-- Source data follows --
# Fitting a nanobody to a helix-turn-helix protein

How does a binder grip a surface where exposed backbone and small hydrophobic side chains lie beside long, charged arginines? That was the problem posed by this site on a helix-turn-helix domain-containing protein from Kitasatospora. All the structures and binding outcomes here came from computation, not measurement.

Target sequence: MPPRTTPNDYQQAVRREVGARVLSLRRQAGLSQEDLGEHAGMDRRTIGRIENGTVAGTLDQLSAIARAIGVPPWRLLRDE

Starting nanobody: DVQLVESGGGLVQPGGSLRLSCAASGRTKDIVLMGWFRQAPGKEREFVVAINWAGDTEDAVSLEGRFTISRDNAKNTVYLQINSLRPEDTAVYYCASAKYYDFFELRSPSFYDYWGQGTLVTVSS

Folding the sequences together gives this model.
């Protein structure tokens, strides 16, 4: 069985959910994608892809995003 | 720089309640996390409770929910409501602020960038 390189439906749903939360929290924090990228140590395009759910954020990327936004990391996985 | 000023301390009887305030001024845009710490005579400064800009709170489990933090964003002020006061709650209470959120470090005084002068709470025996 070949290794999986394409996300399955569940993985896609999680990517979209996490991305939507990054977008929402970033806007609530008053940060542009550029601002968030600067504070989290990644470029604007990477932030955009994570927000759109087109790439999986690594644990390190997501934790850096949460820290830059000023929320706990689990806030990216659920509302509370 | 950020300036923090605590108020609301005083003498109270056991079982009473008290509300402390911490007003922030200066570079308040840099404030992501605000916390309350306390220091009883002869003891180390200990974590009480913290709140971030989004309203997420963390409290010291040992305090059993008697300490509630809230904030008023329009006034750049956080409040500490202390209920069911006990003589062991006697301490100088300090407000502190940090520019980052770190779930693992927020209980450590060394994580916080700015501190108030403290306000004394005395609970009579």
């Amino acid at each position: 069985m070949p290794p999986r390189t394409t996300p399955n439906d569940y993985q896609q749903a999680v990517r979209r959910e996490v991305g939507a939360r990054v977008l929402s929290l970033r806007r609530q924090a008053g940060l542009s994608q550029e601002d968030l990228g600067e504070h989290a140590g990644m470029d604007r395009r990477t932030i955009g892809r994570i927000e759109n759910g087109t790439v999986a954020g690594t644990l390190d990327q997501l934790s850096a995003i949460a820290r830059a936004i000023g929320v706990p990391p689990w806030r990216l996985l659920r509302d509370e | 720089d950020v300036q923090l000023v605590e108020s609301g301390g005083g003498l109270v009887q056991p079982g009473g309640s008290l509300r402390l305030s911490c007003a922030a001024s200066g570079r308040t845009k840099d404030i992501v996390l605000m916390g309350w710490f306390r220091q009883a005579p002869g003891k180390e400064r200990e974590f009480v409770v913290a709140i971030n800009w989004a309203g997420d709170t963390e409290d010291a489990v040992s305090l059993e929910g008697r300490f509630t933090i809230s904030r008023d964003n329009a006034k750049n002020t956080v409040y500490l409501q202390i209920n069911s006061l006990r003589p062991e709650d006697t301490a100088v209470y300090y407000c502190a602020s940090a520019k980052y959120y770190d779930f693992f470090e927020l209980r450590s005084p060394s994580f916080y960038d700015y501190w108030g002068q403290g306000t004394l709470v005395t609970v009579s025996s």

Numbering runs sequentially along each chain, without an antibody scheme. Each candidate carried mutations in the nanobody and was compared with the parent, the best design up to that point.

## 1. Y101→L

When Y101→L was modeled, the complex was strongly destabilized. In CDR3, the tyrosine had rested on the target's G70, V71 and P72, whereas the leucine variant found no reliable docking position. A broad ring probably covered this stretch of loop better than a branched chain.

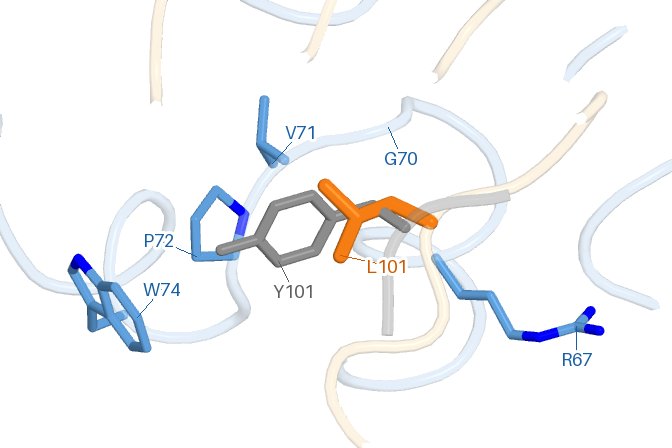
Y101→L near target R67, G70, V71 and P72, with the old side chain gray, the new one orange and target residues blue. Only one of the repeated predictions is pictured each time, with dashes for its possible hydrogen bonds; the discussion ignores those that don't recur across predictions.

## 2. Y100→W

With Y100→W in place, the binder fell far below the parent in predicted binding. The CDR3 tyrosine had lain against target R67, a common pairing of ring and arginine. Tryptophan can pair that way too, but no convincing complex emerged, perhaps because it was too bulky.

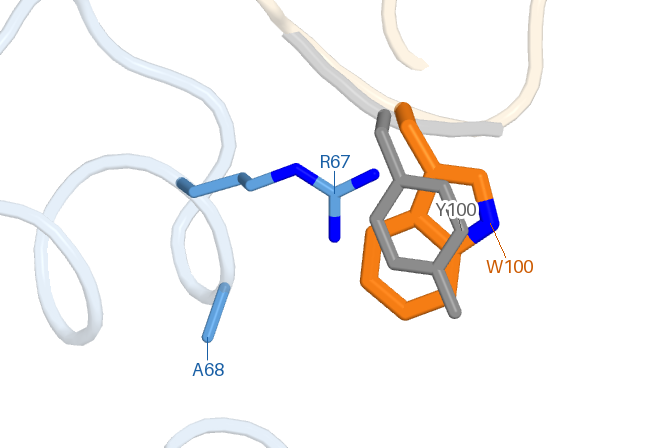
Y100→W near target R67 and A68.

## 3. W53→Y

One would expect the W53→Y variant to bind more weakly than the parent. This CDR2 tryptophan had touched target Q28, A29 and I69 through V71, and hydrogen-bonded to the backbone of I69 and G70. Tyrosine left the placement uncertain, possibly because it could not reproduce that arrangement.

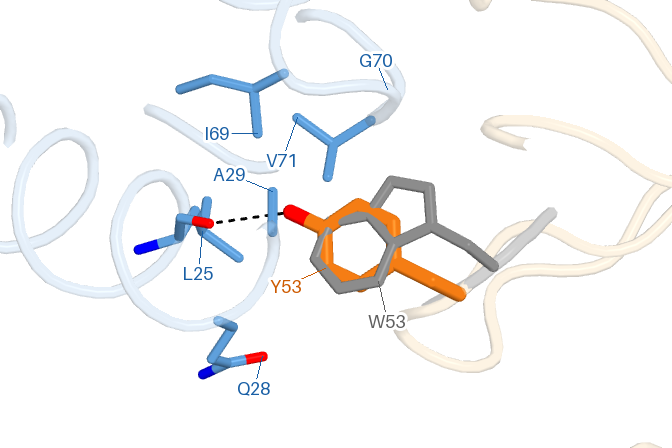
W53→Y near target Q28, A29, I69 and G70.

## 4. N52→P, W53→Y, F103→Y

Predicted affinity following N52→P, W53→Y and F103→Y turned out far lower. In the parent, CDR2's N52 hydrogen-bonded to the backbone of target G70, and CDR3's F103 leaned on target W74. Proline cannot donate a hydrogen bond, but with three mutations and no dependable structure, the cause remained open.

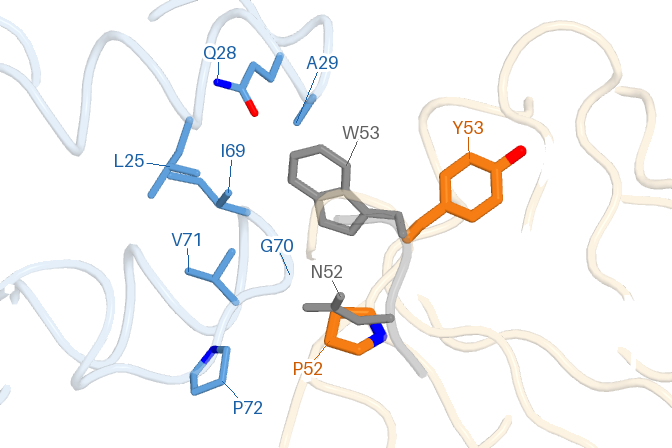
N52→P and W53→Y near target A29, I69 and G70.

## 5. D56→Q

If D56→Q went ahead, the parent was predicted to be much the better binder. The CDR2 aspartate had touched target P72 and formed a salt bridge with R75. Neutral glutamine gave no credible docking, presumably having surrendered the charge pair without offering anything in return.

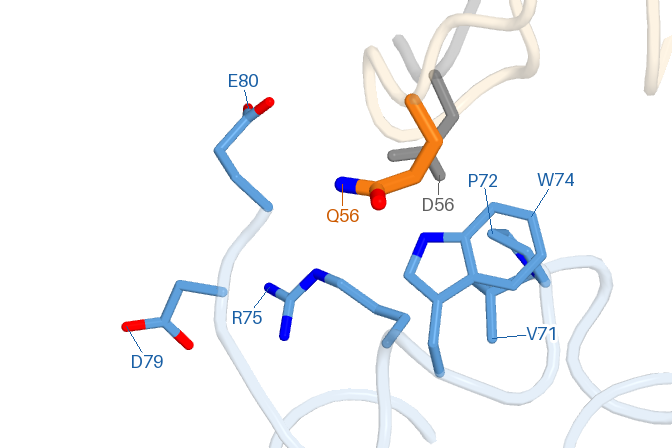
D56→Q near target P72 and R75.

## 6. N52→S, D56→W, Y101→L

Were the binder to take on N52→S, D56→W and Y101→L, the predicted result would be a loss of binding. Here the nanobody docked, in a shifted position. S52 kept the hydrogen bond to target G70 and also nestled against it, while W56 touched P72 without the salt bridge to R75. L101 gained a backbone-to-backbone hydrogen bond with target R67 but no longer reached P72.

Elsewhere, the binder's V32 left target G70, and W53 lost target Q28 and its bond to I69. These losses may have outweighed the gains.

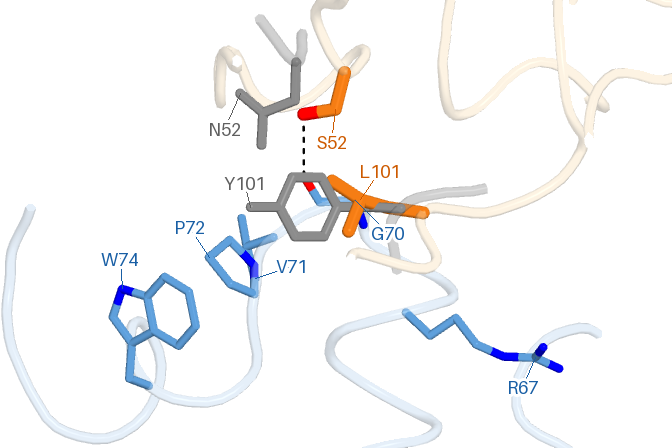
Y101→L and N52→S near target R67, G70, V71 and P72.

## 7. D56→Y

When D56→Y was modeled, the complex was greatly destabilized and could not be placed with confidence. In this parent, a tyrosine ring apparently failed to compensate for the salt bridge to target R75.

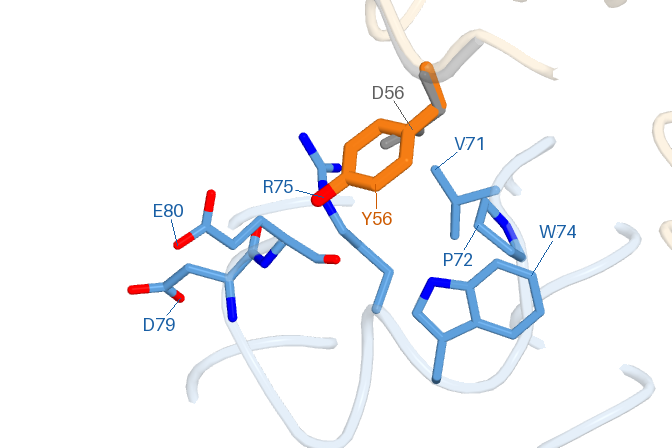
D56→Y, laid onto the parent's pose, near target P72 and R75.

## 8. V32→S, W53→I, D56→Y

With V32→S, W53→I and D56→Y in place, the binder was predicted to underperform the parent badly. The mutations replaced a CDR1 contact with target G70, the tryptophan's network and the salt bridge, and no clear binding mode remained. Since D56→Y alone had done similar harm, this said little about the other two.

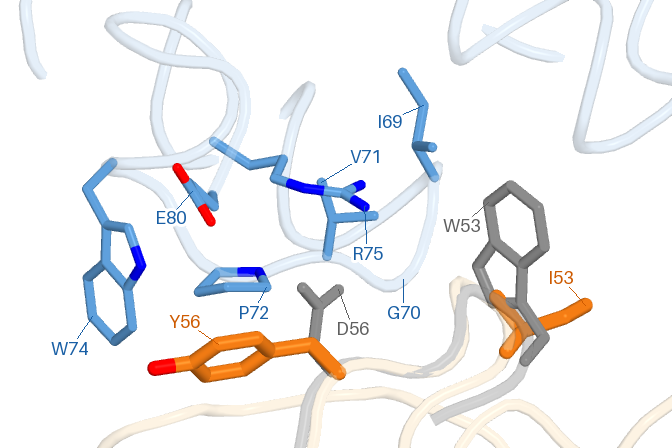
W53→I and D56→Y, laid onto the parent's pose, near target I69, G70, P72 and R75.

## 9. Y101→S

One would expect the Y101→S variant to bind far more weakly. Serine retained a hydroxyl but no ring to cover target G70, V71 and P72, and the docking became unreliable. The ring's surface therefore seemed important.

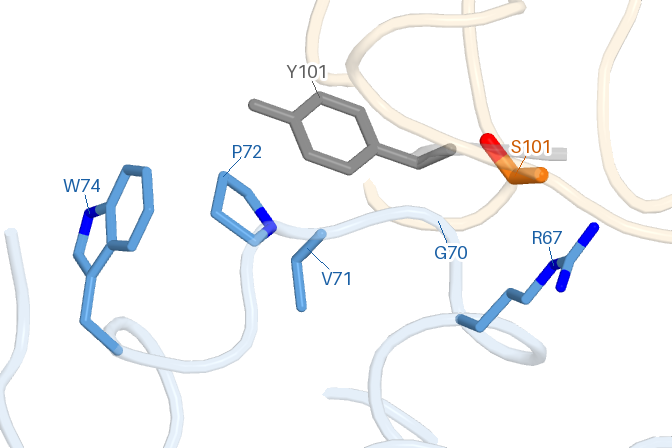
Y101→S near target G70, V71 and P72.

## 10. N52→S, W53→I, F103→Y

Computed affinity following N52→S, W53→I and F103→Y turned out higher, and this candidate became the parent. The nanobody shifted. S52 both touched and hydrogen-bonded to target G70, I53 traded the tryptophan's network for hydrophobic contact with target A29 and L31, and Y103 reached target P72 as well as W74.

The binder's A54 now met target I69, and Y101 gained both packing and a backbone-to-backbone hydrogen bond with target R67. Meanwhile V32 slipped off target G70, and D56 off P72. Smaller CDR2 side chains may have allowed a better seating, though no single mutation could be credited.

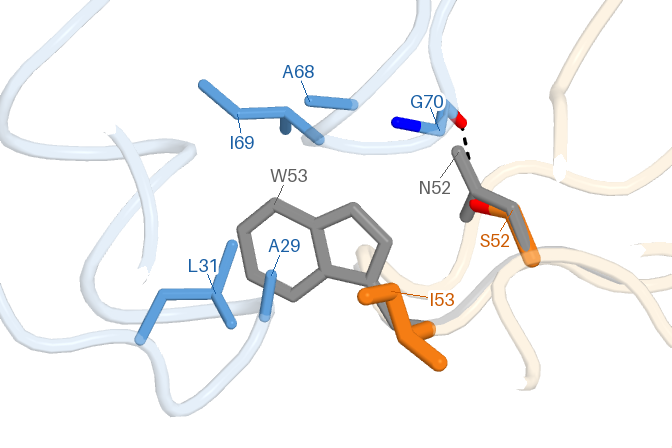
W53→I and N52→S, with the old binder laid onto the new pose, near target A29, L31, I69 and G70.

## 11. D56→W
-- Source data concluded --
## Problem statement
Filter the entries and keep only the lines holding "bridge".

## Output of the task
If D56→Q went ahead, the parent was predicted to be much the better binder. The CDR2 aspartate had touched target P72 and formed a salt bridge with R75. Neutral glutamine gave no credible docking, presumably having surrendered the charge pair without offering anything in return.
Were the binder to take on N52→S, D56→W and Y101→L, the predicted result would be a loss of binding. Here the nanobody docked, in a shifted position. S52 kept the hydrogen bond to target G70 and also nestled against it, while W56 touched P72 without the salt bridge to R75. L101 gained a backbone-to-backbone hydrogen bond with target R67 but no longer reached P72.
When D56→Y was modeled, the complex was greatly destabilized and could not be placed with confidence. In this parent, a tyrosine ring apparently failed to compensate for the salt bridge to target R75.
With V32→S, W53→I and D56→Y in place, the binder was predicted to underperform the parent badly. The mutations replaced a CDR1 contact with target G70, the tryptophan's network and the salt bridge, and no clear binding mode remained. Since D56→Y alone had done similar harm, this said little about the other two.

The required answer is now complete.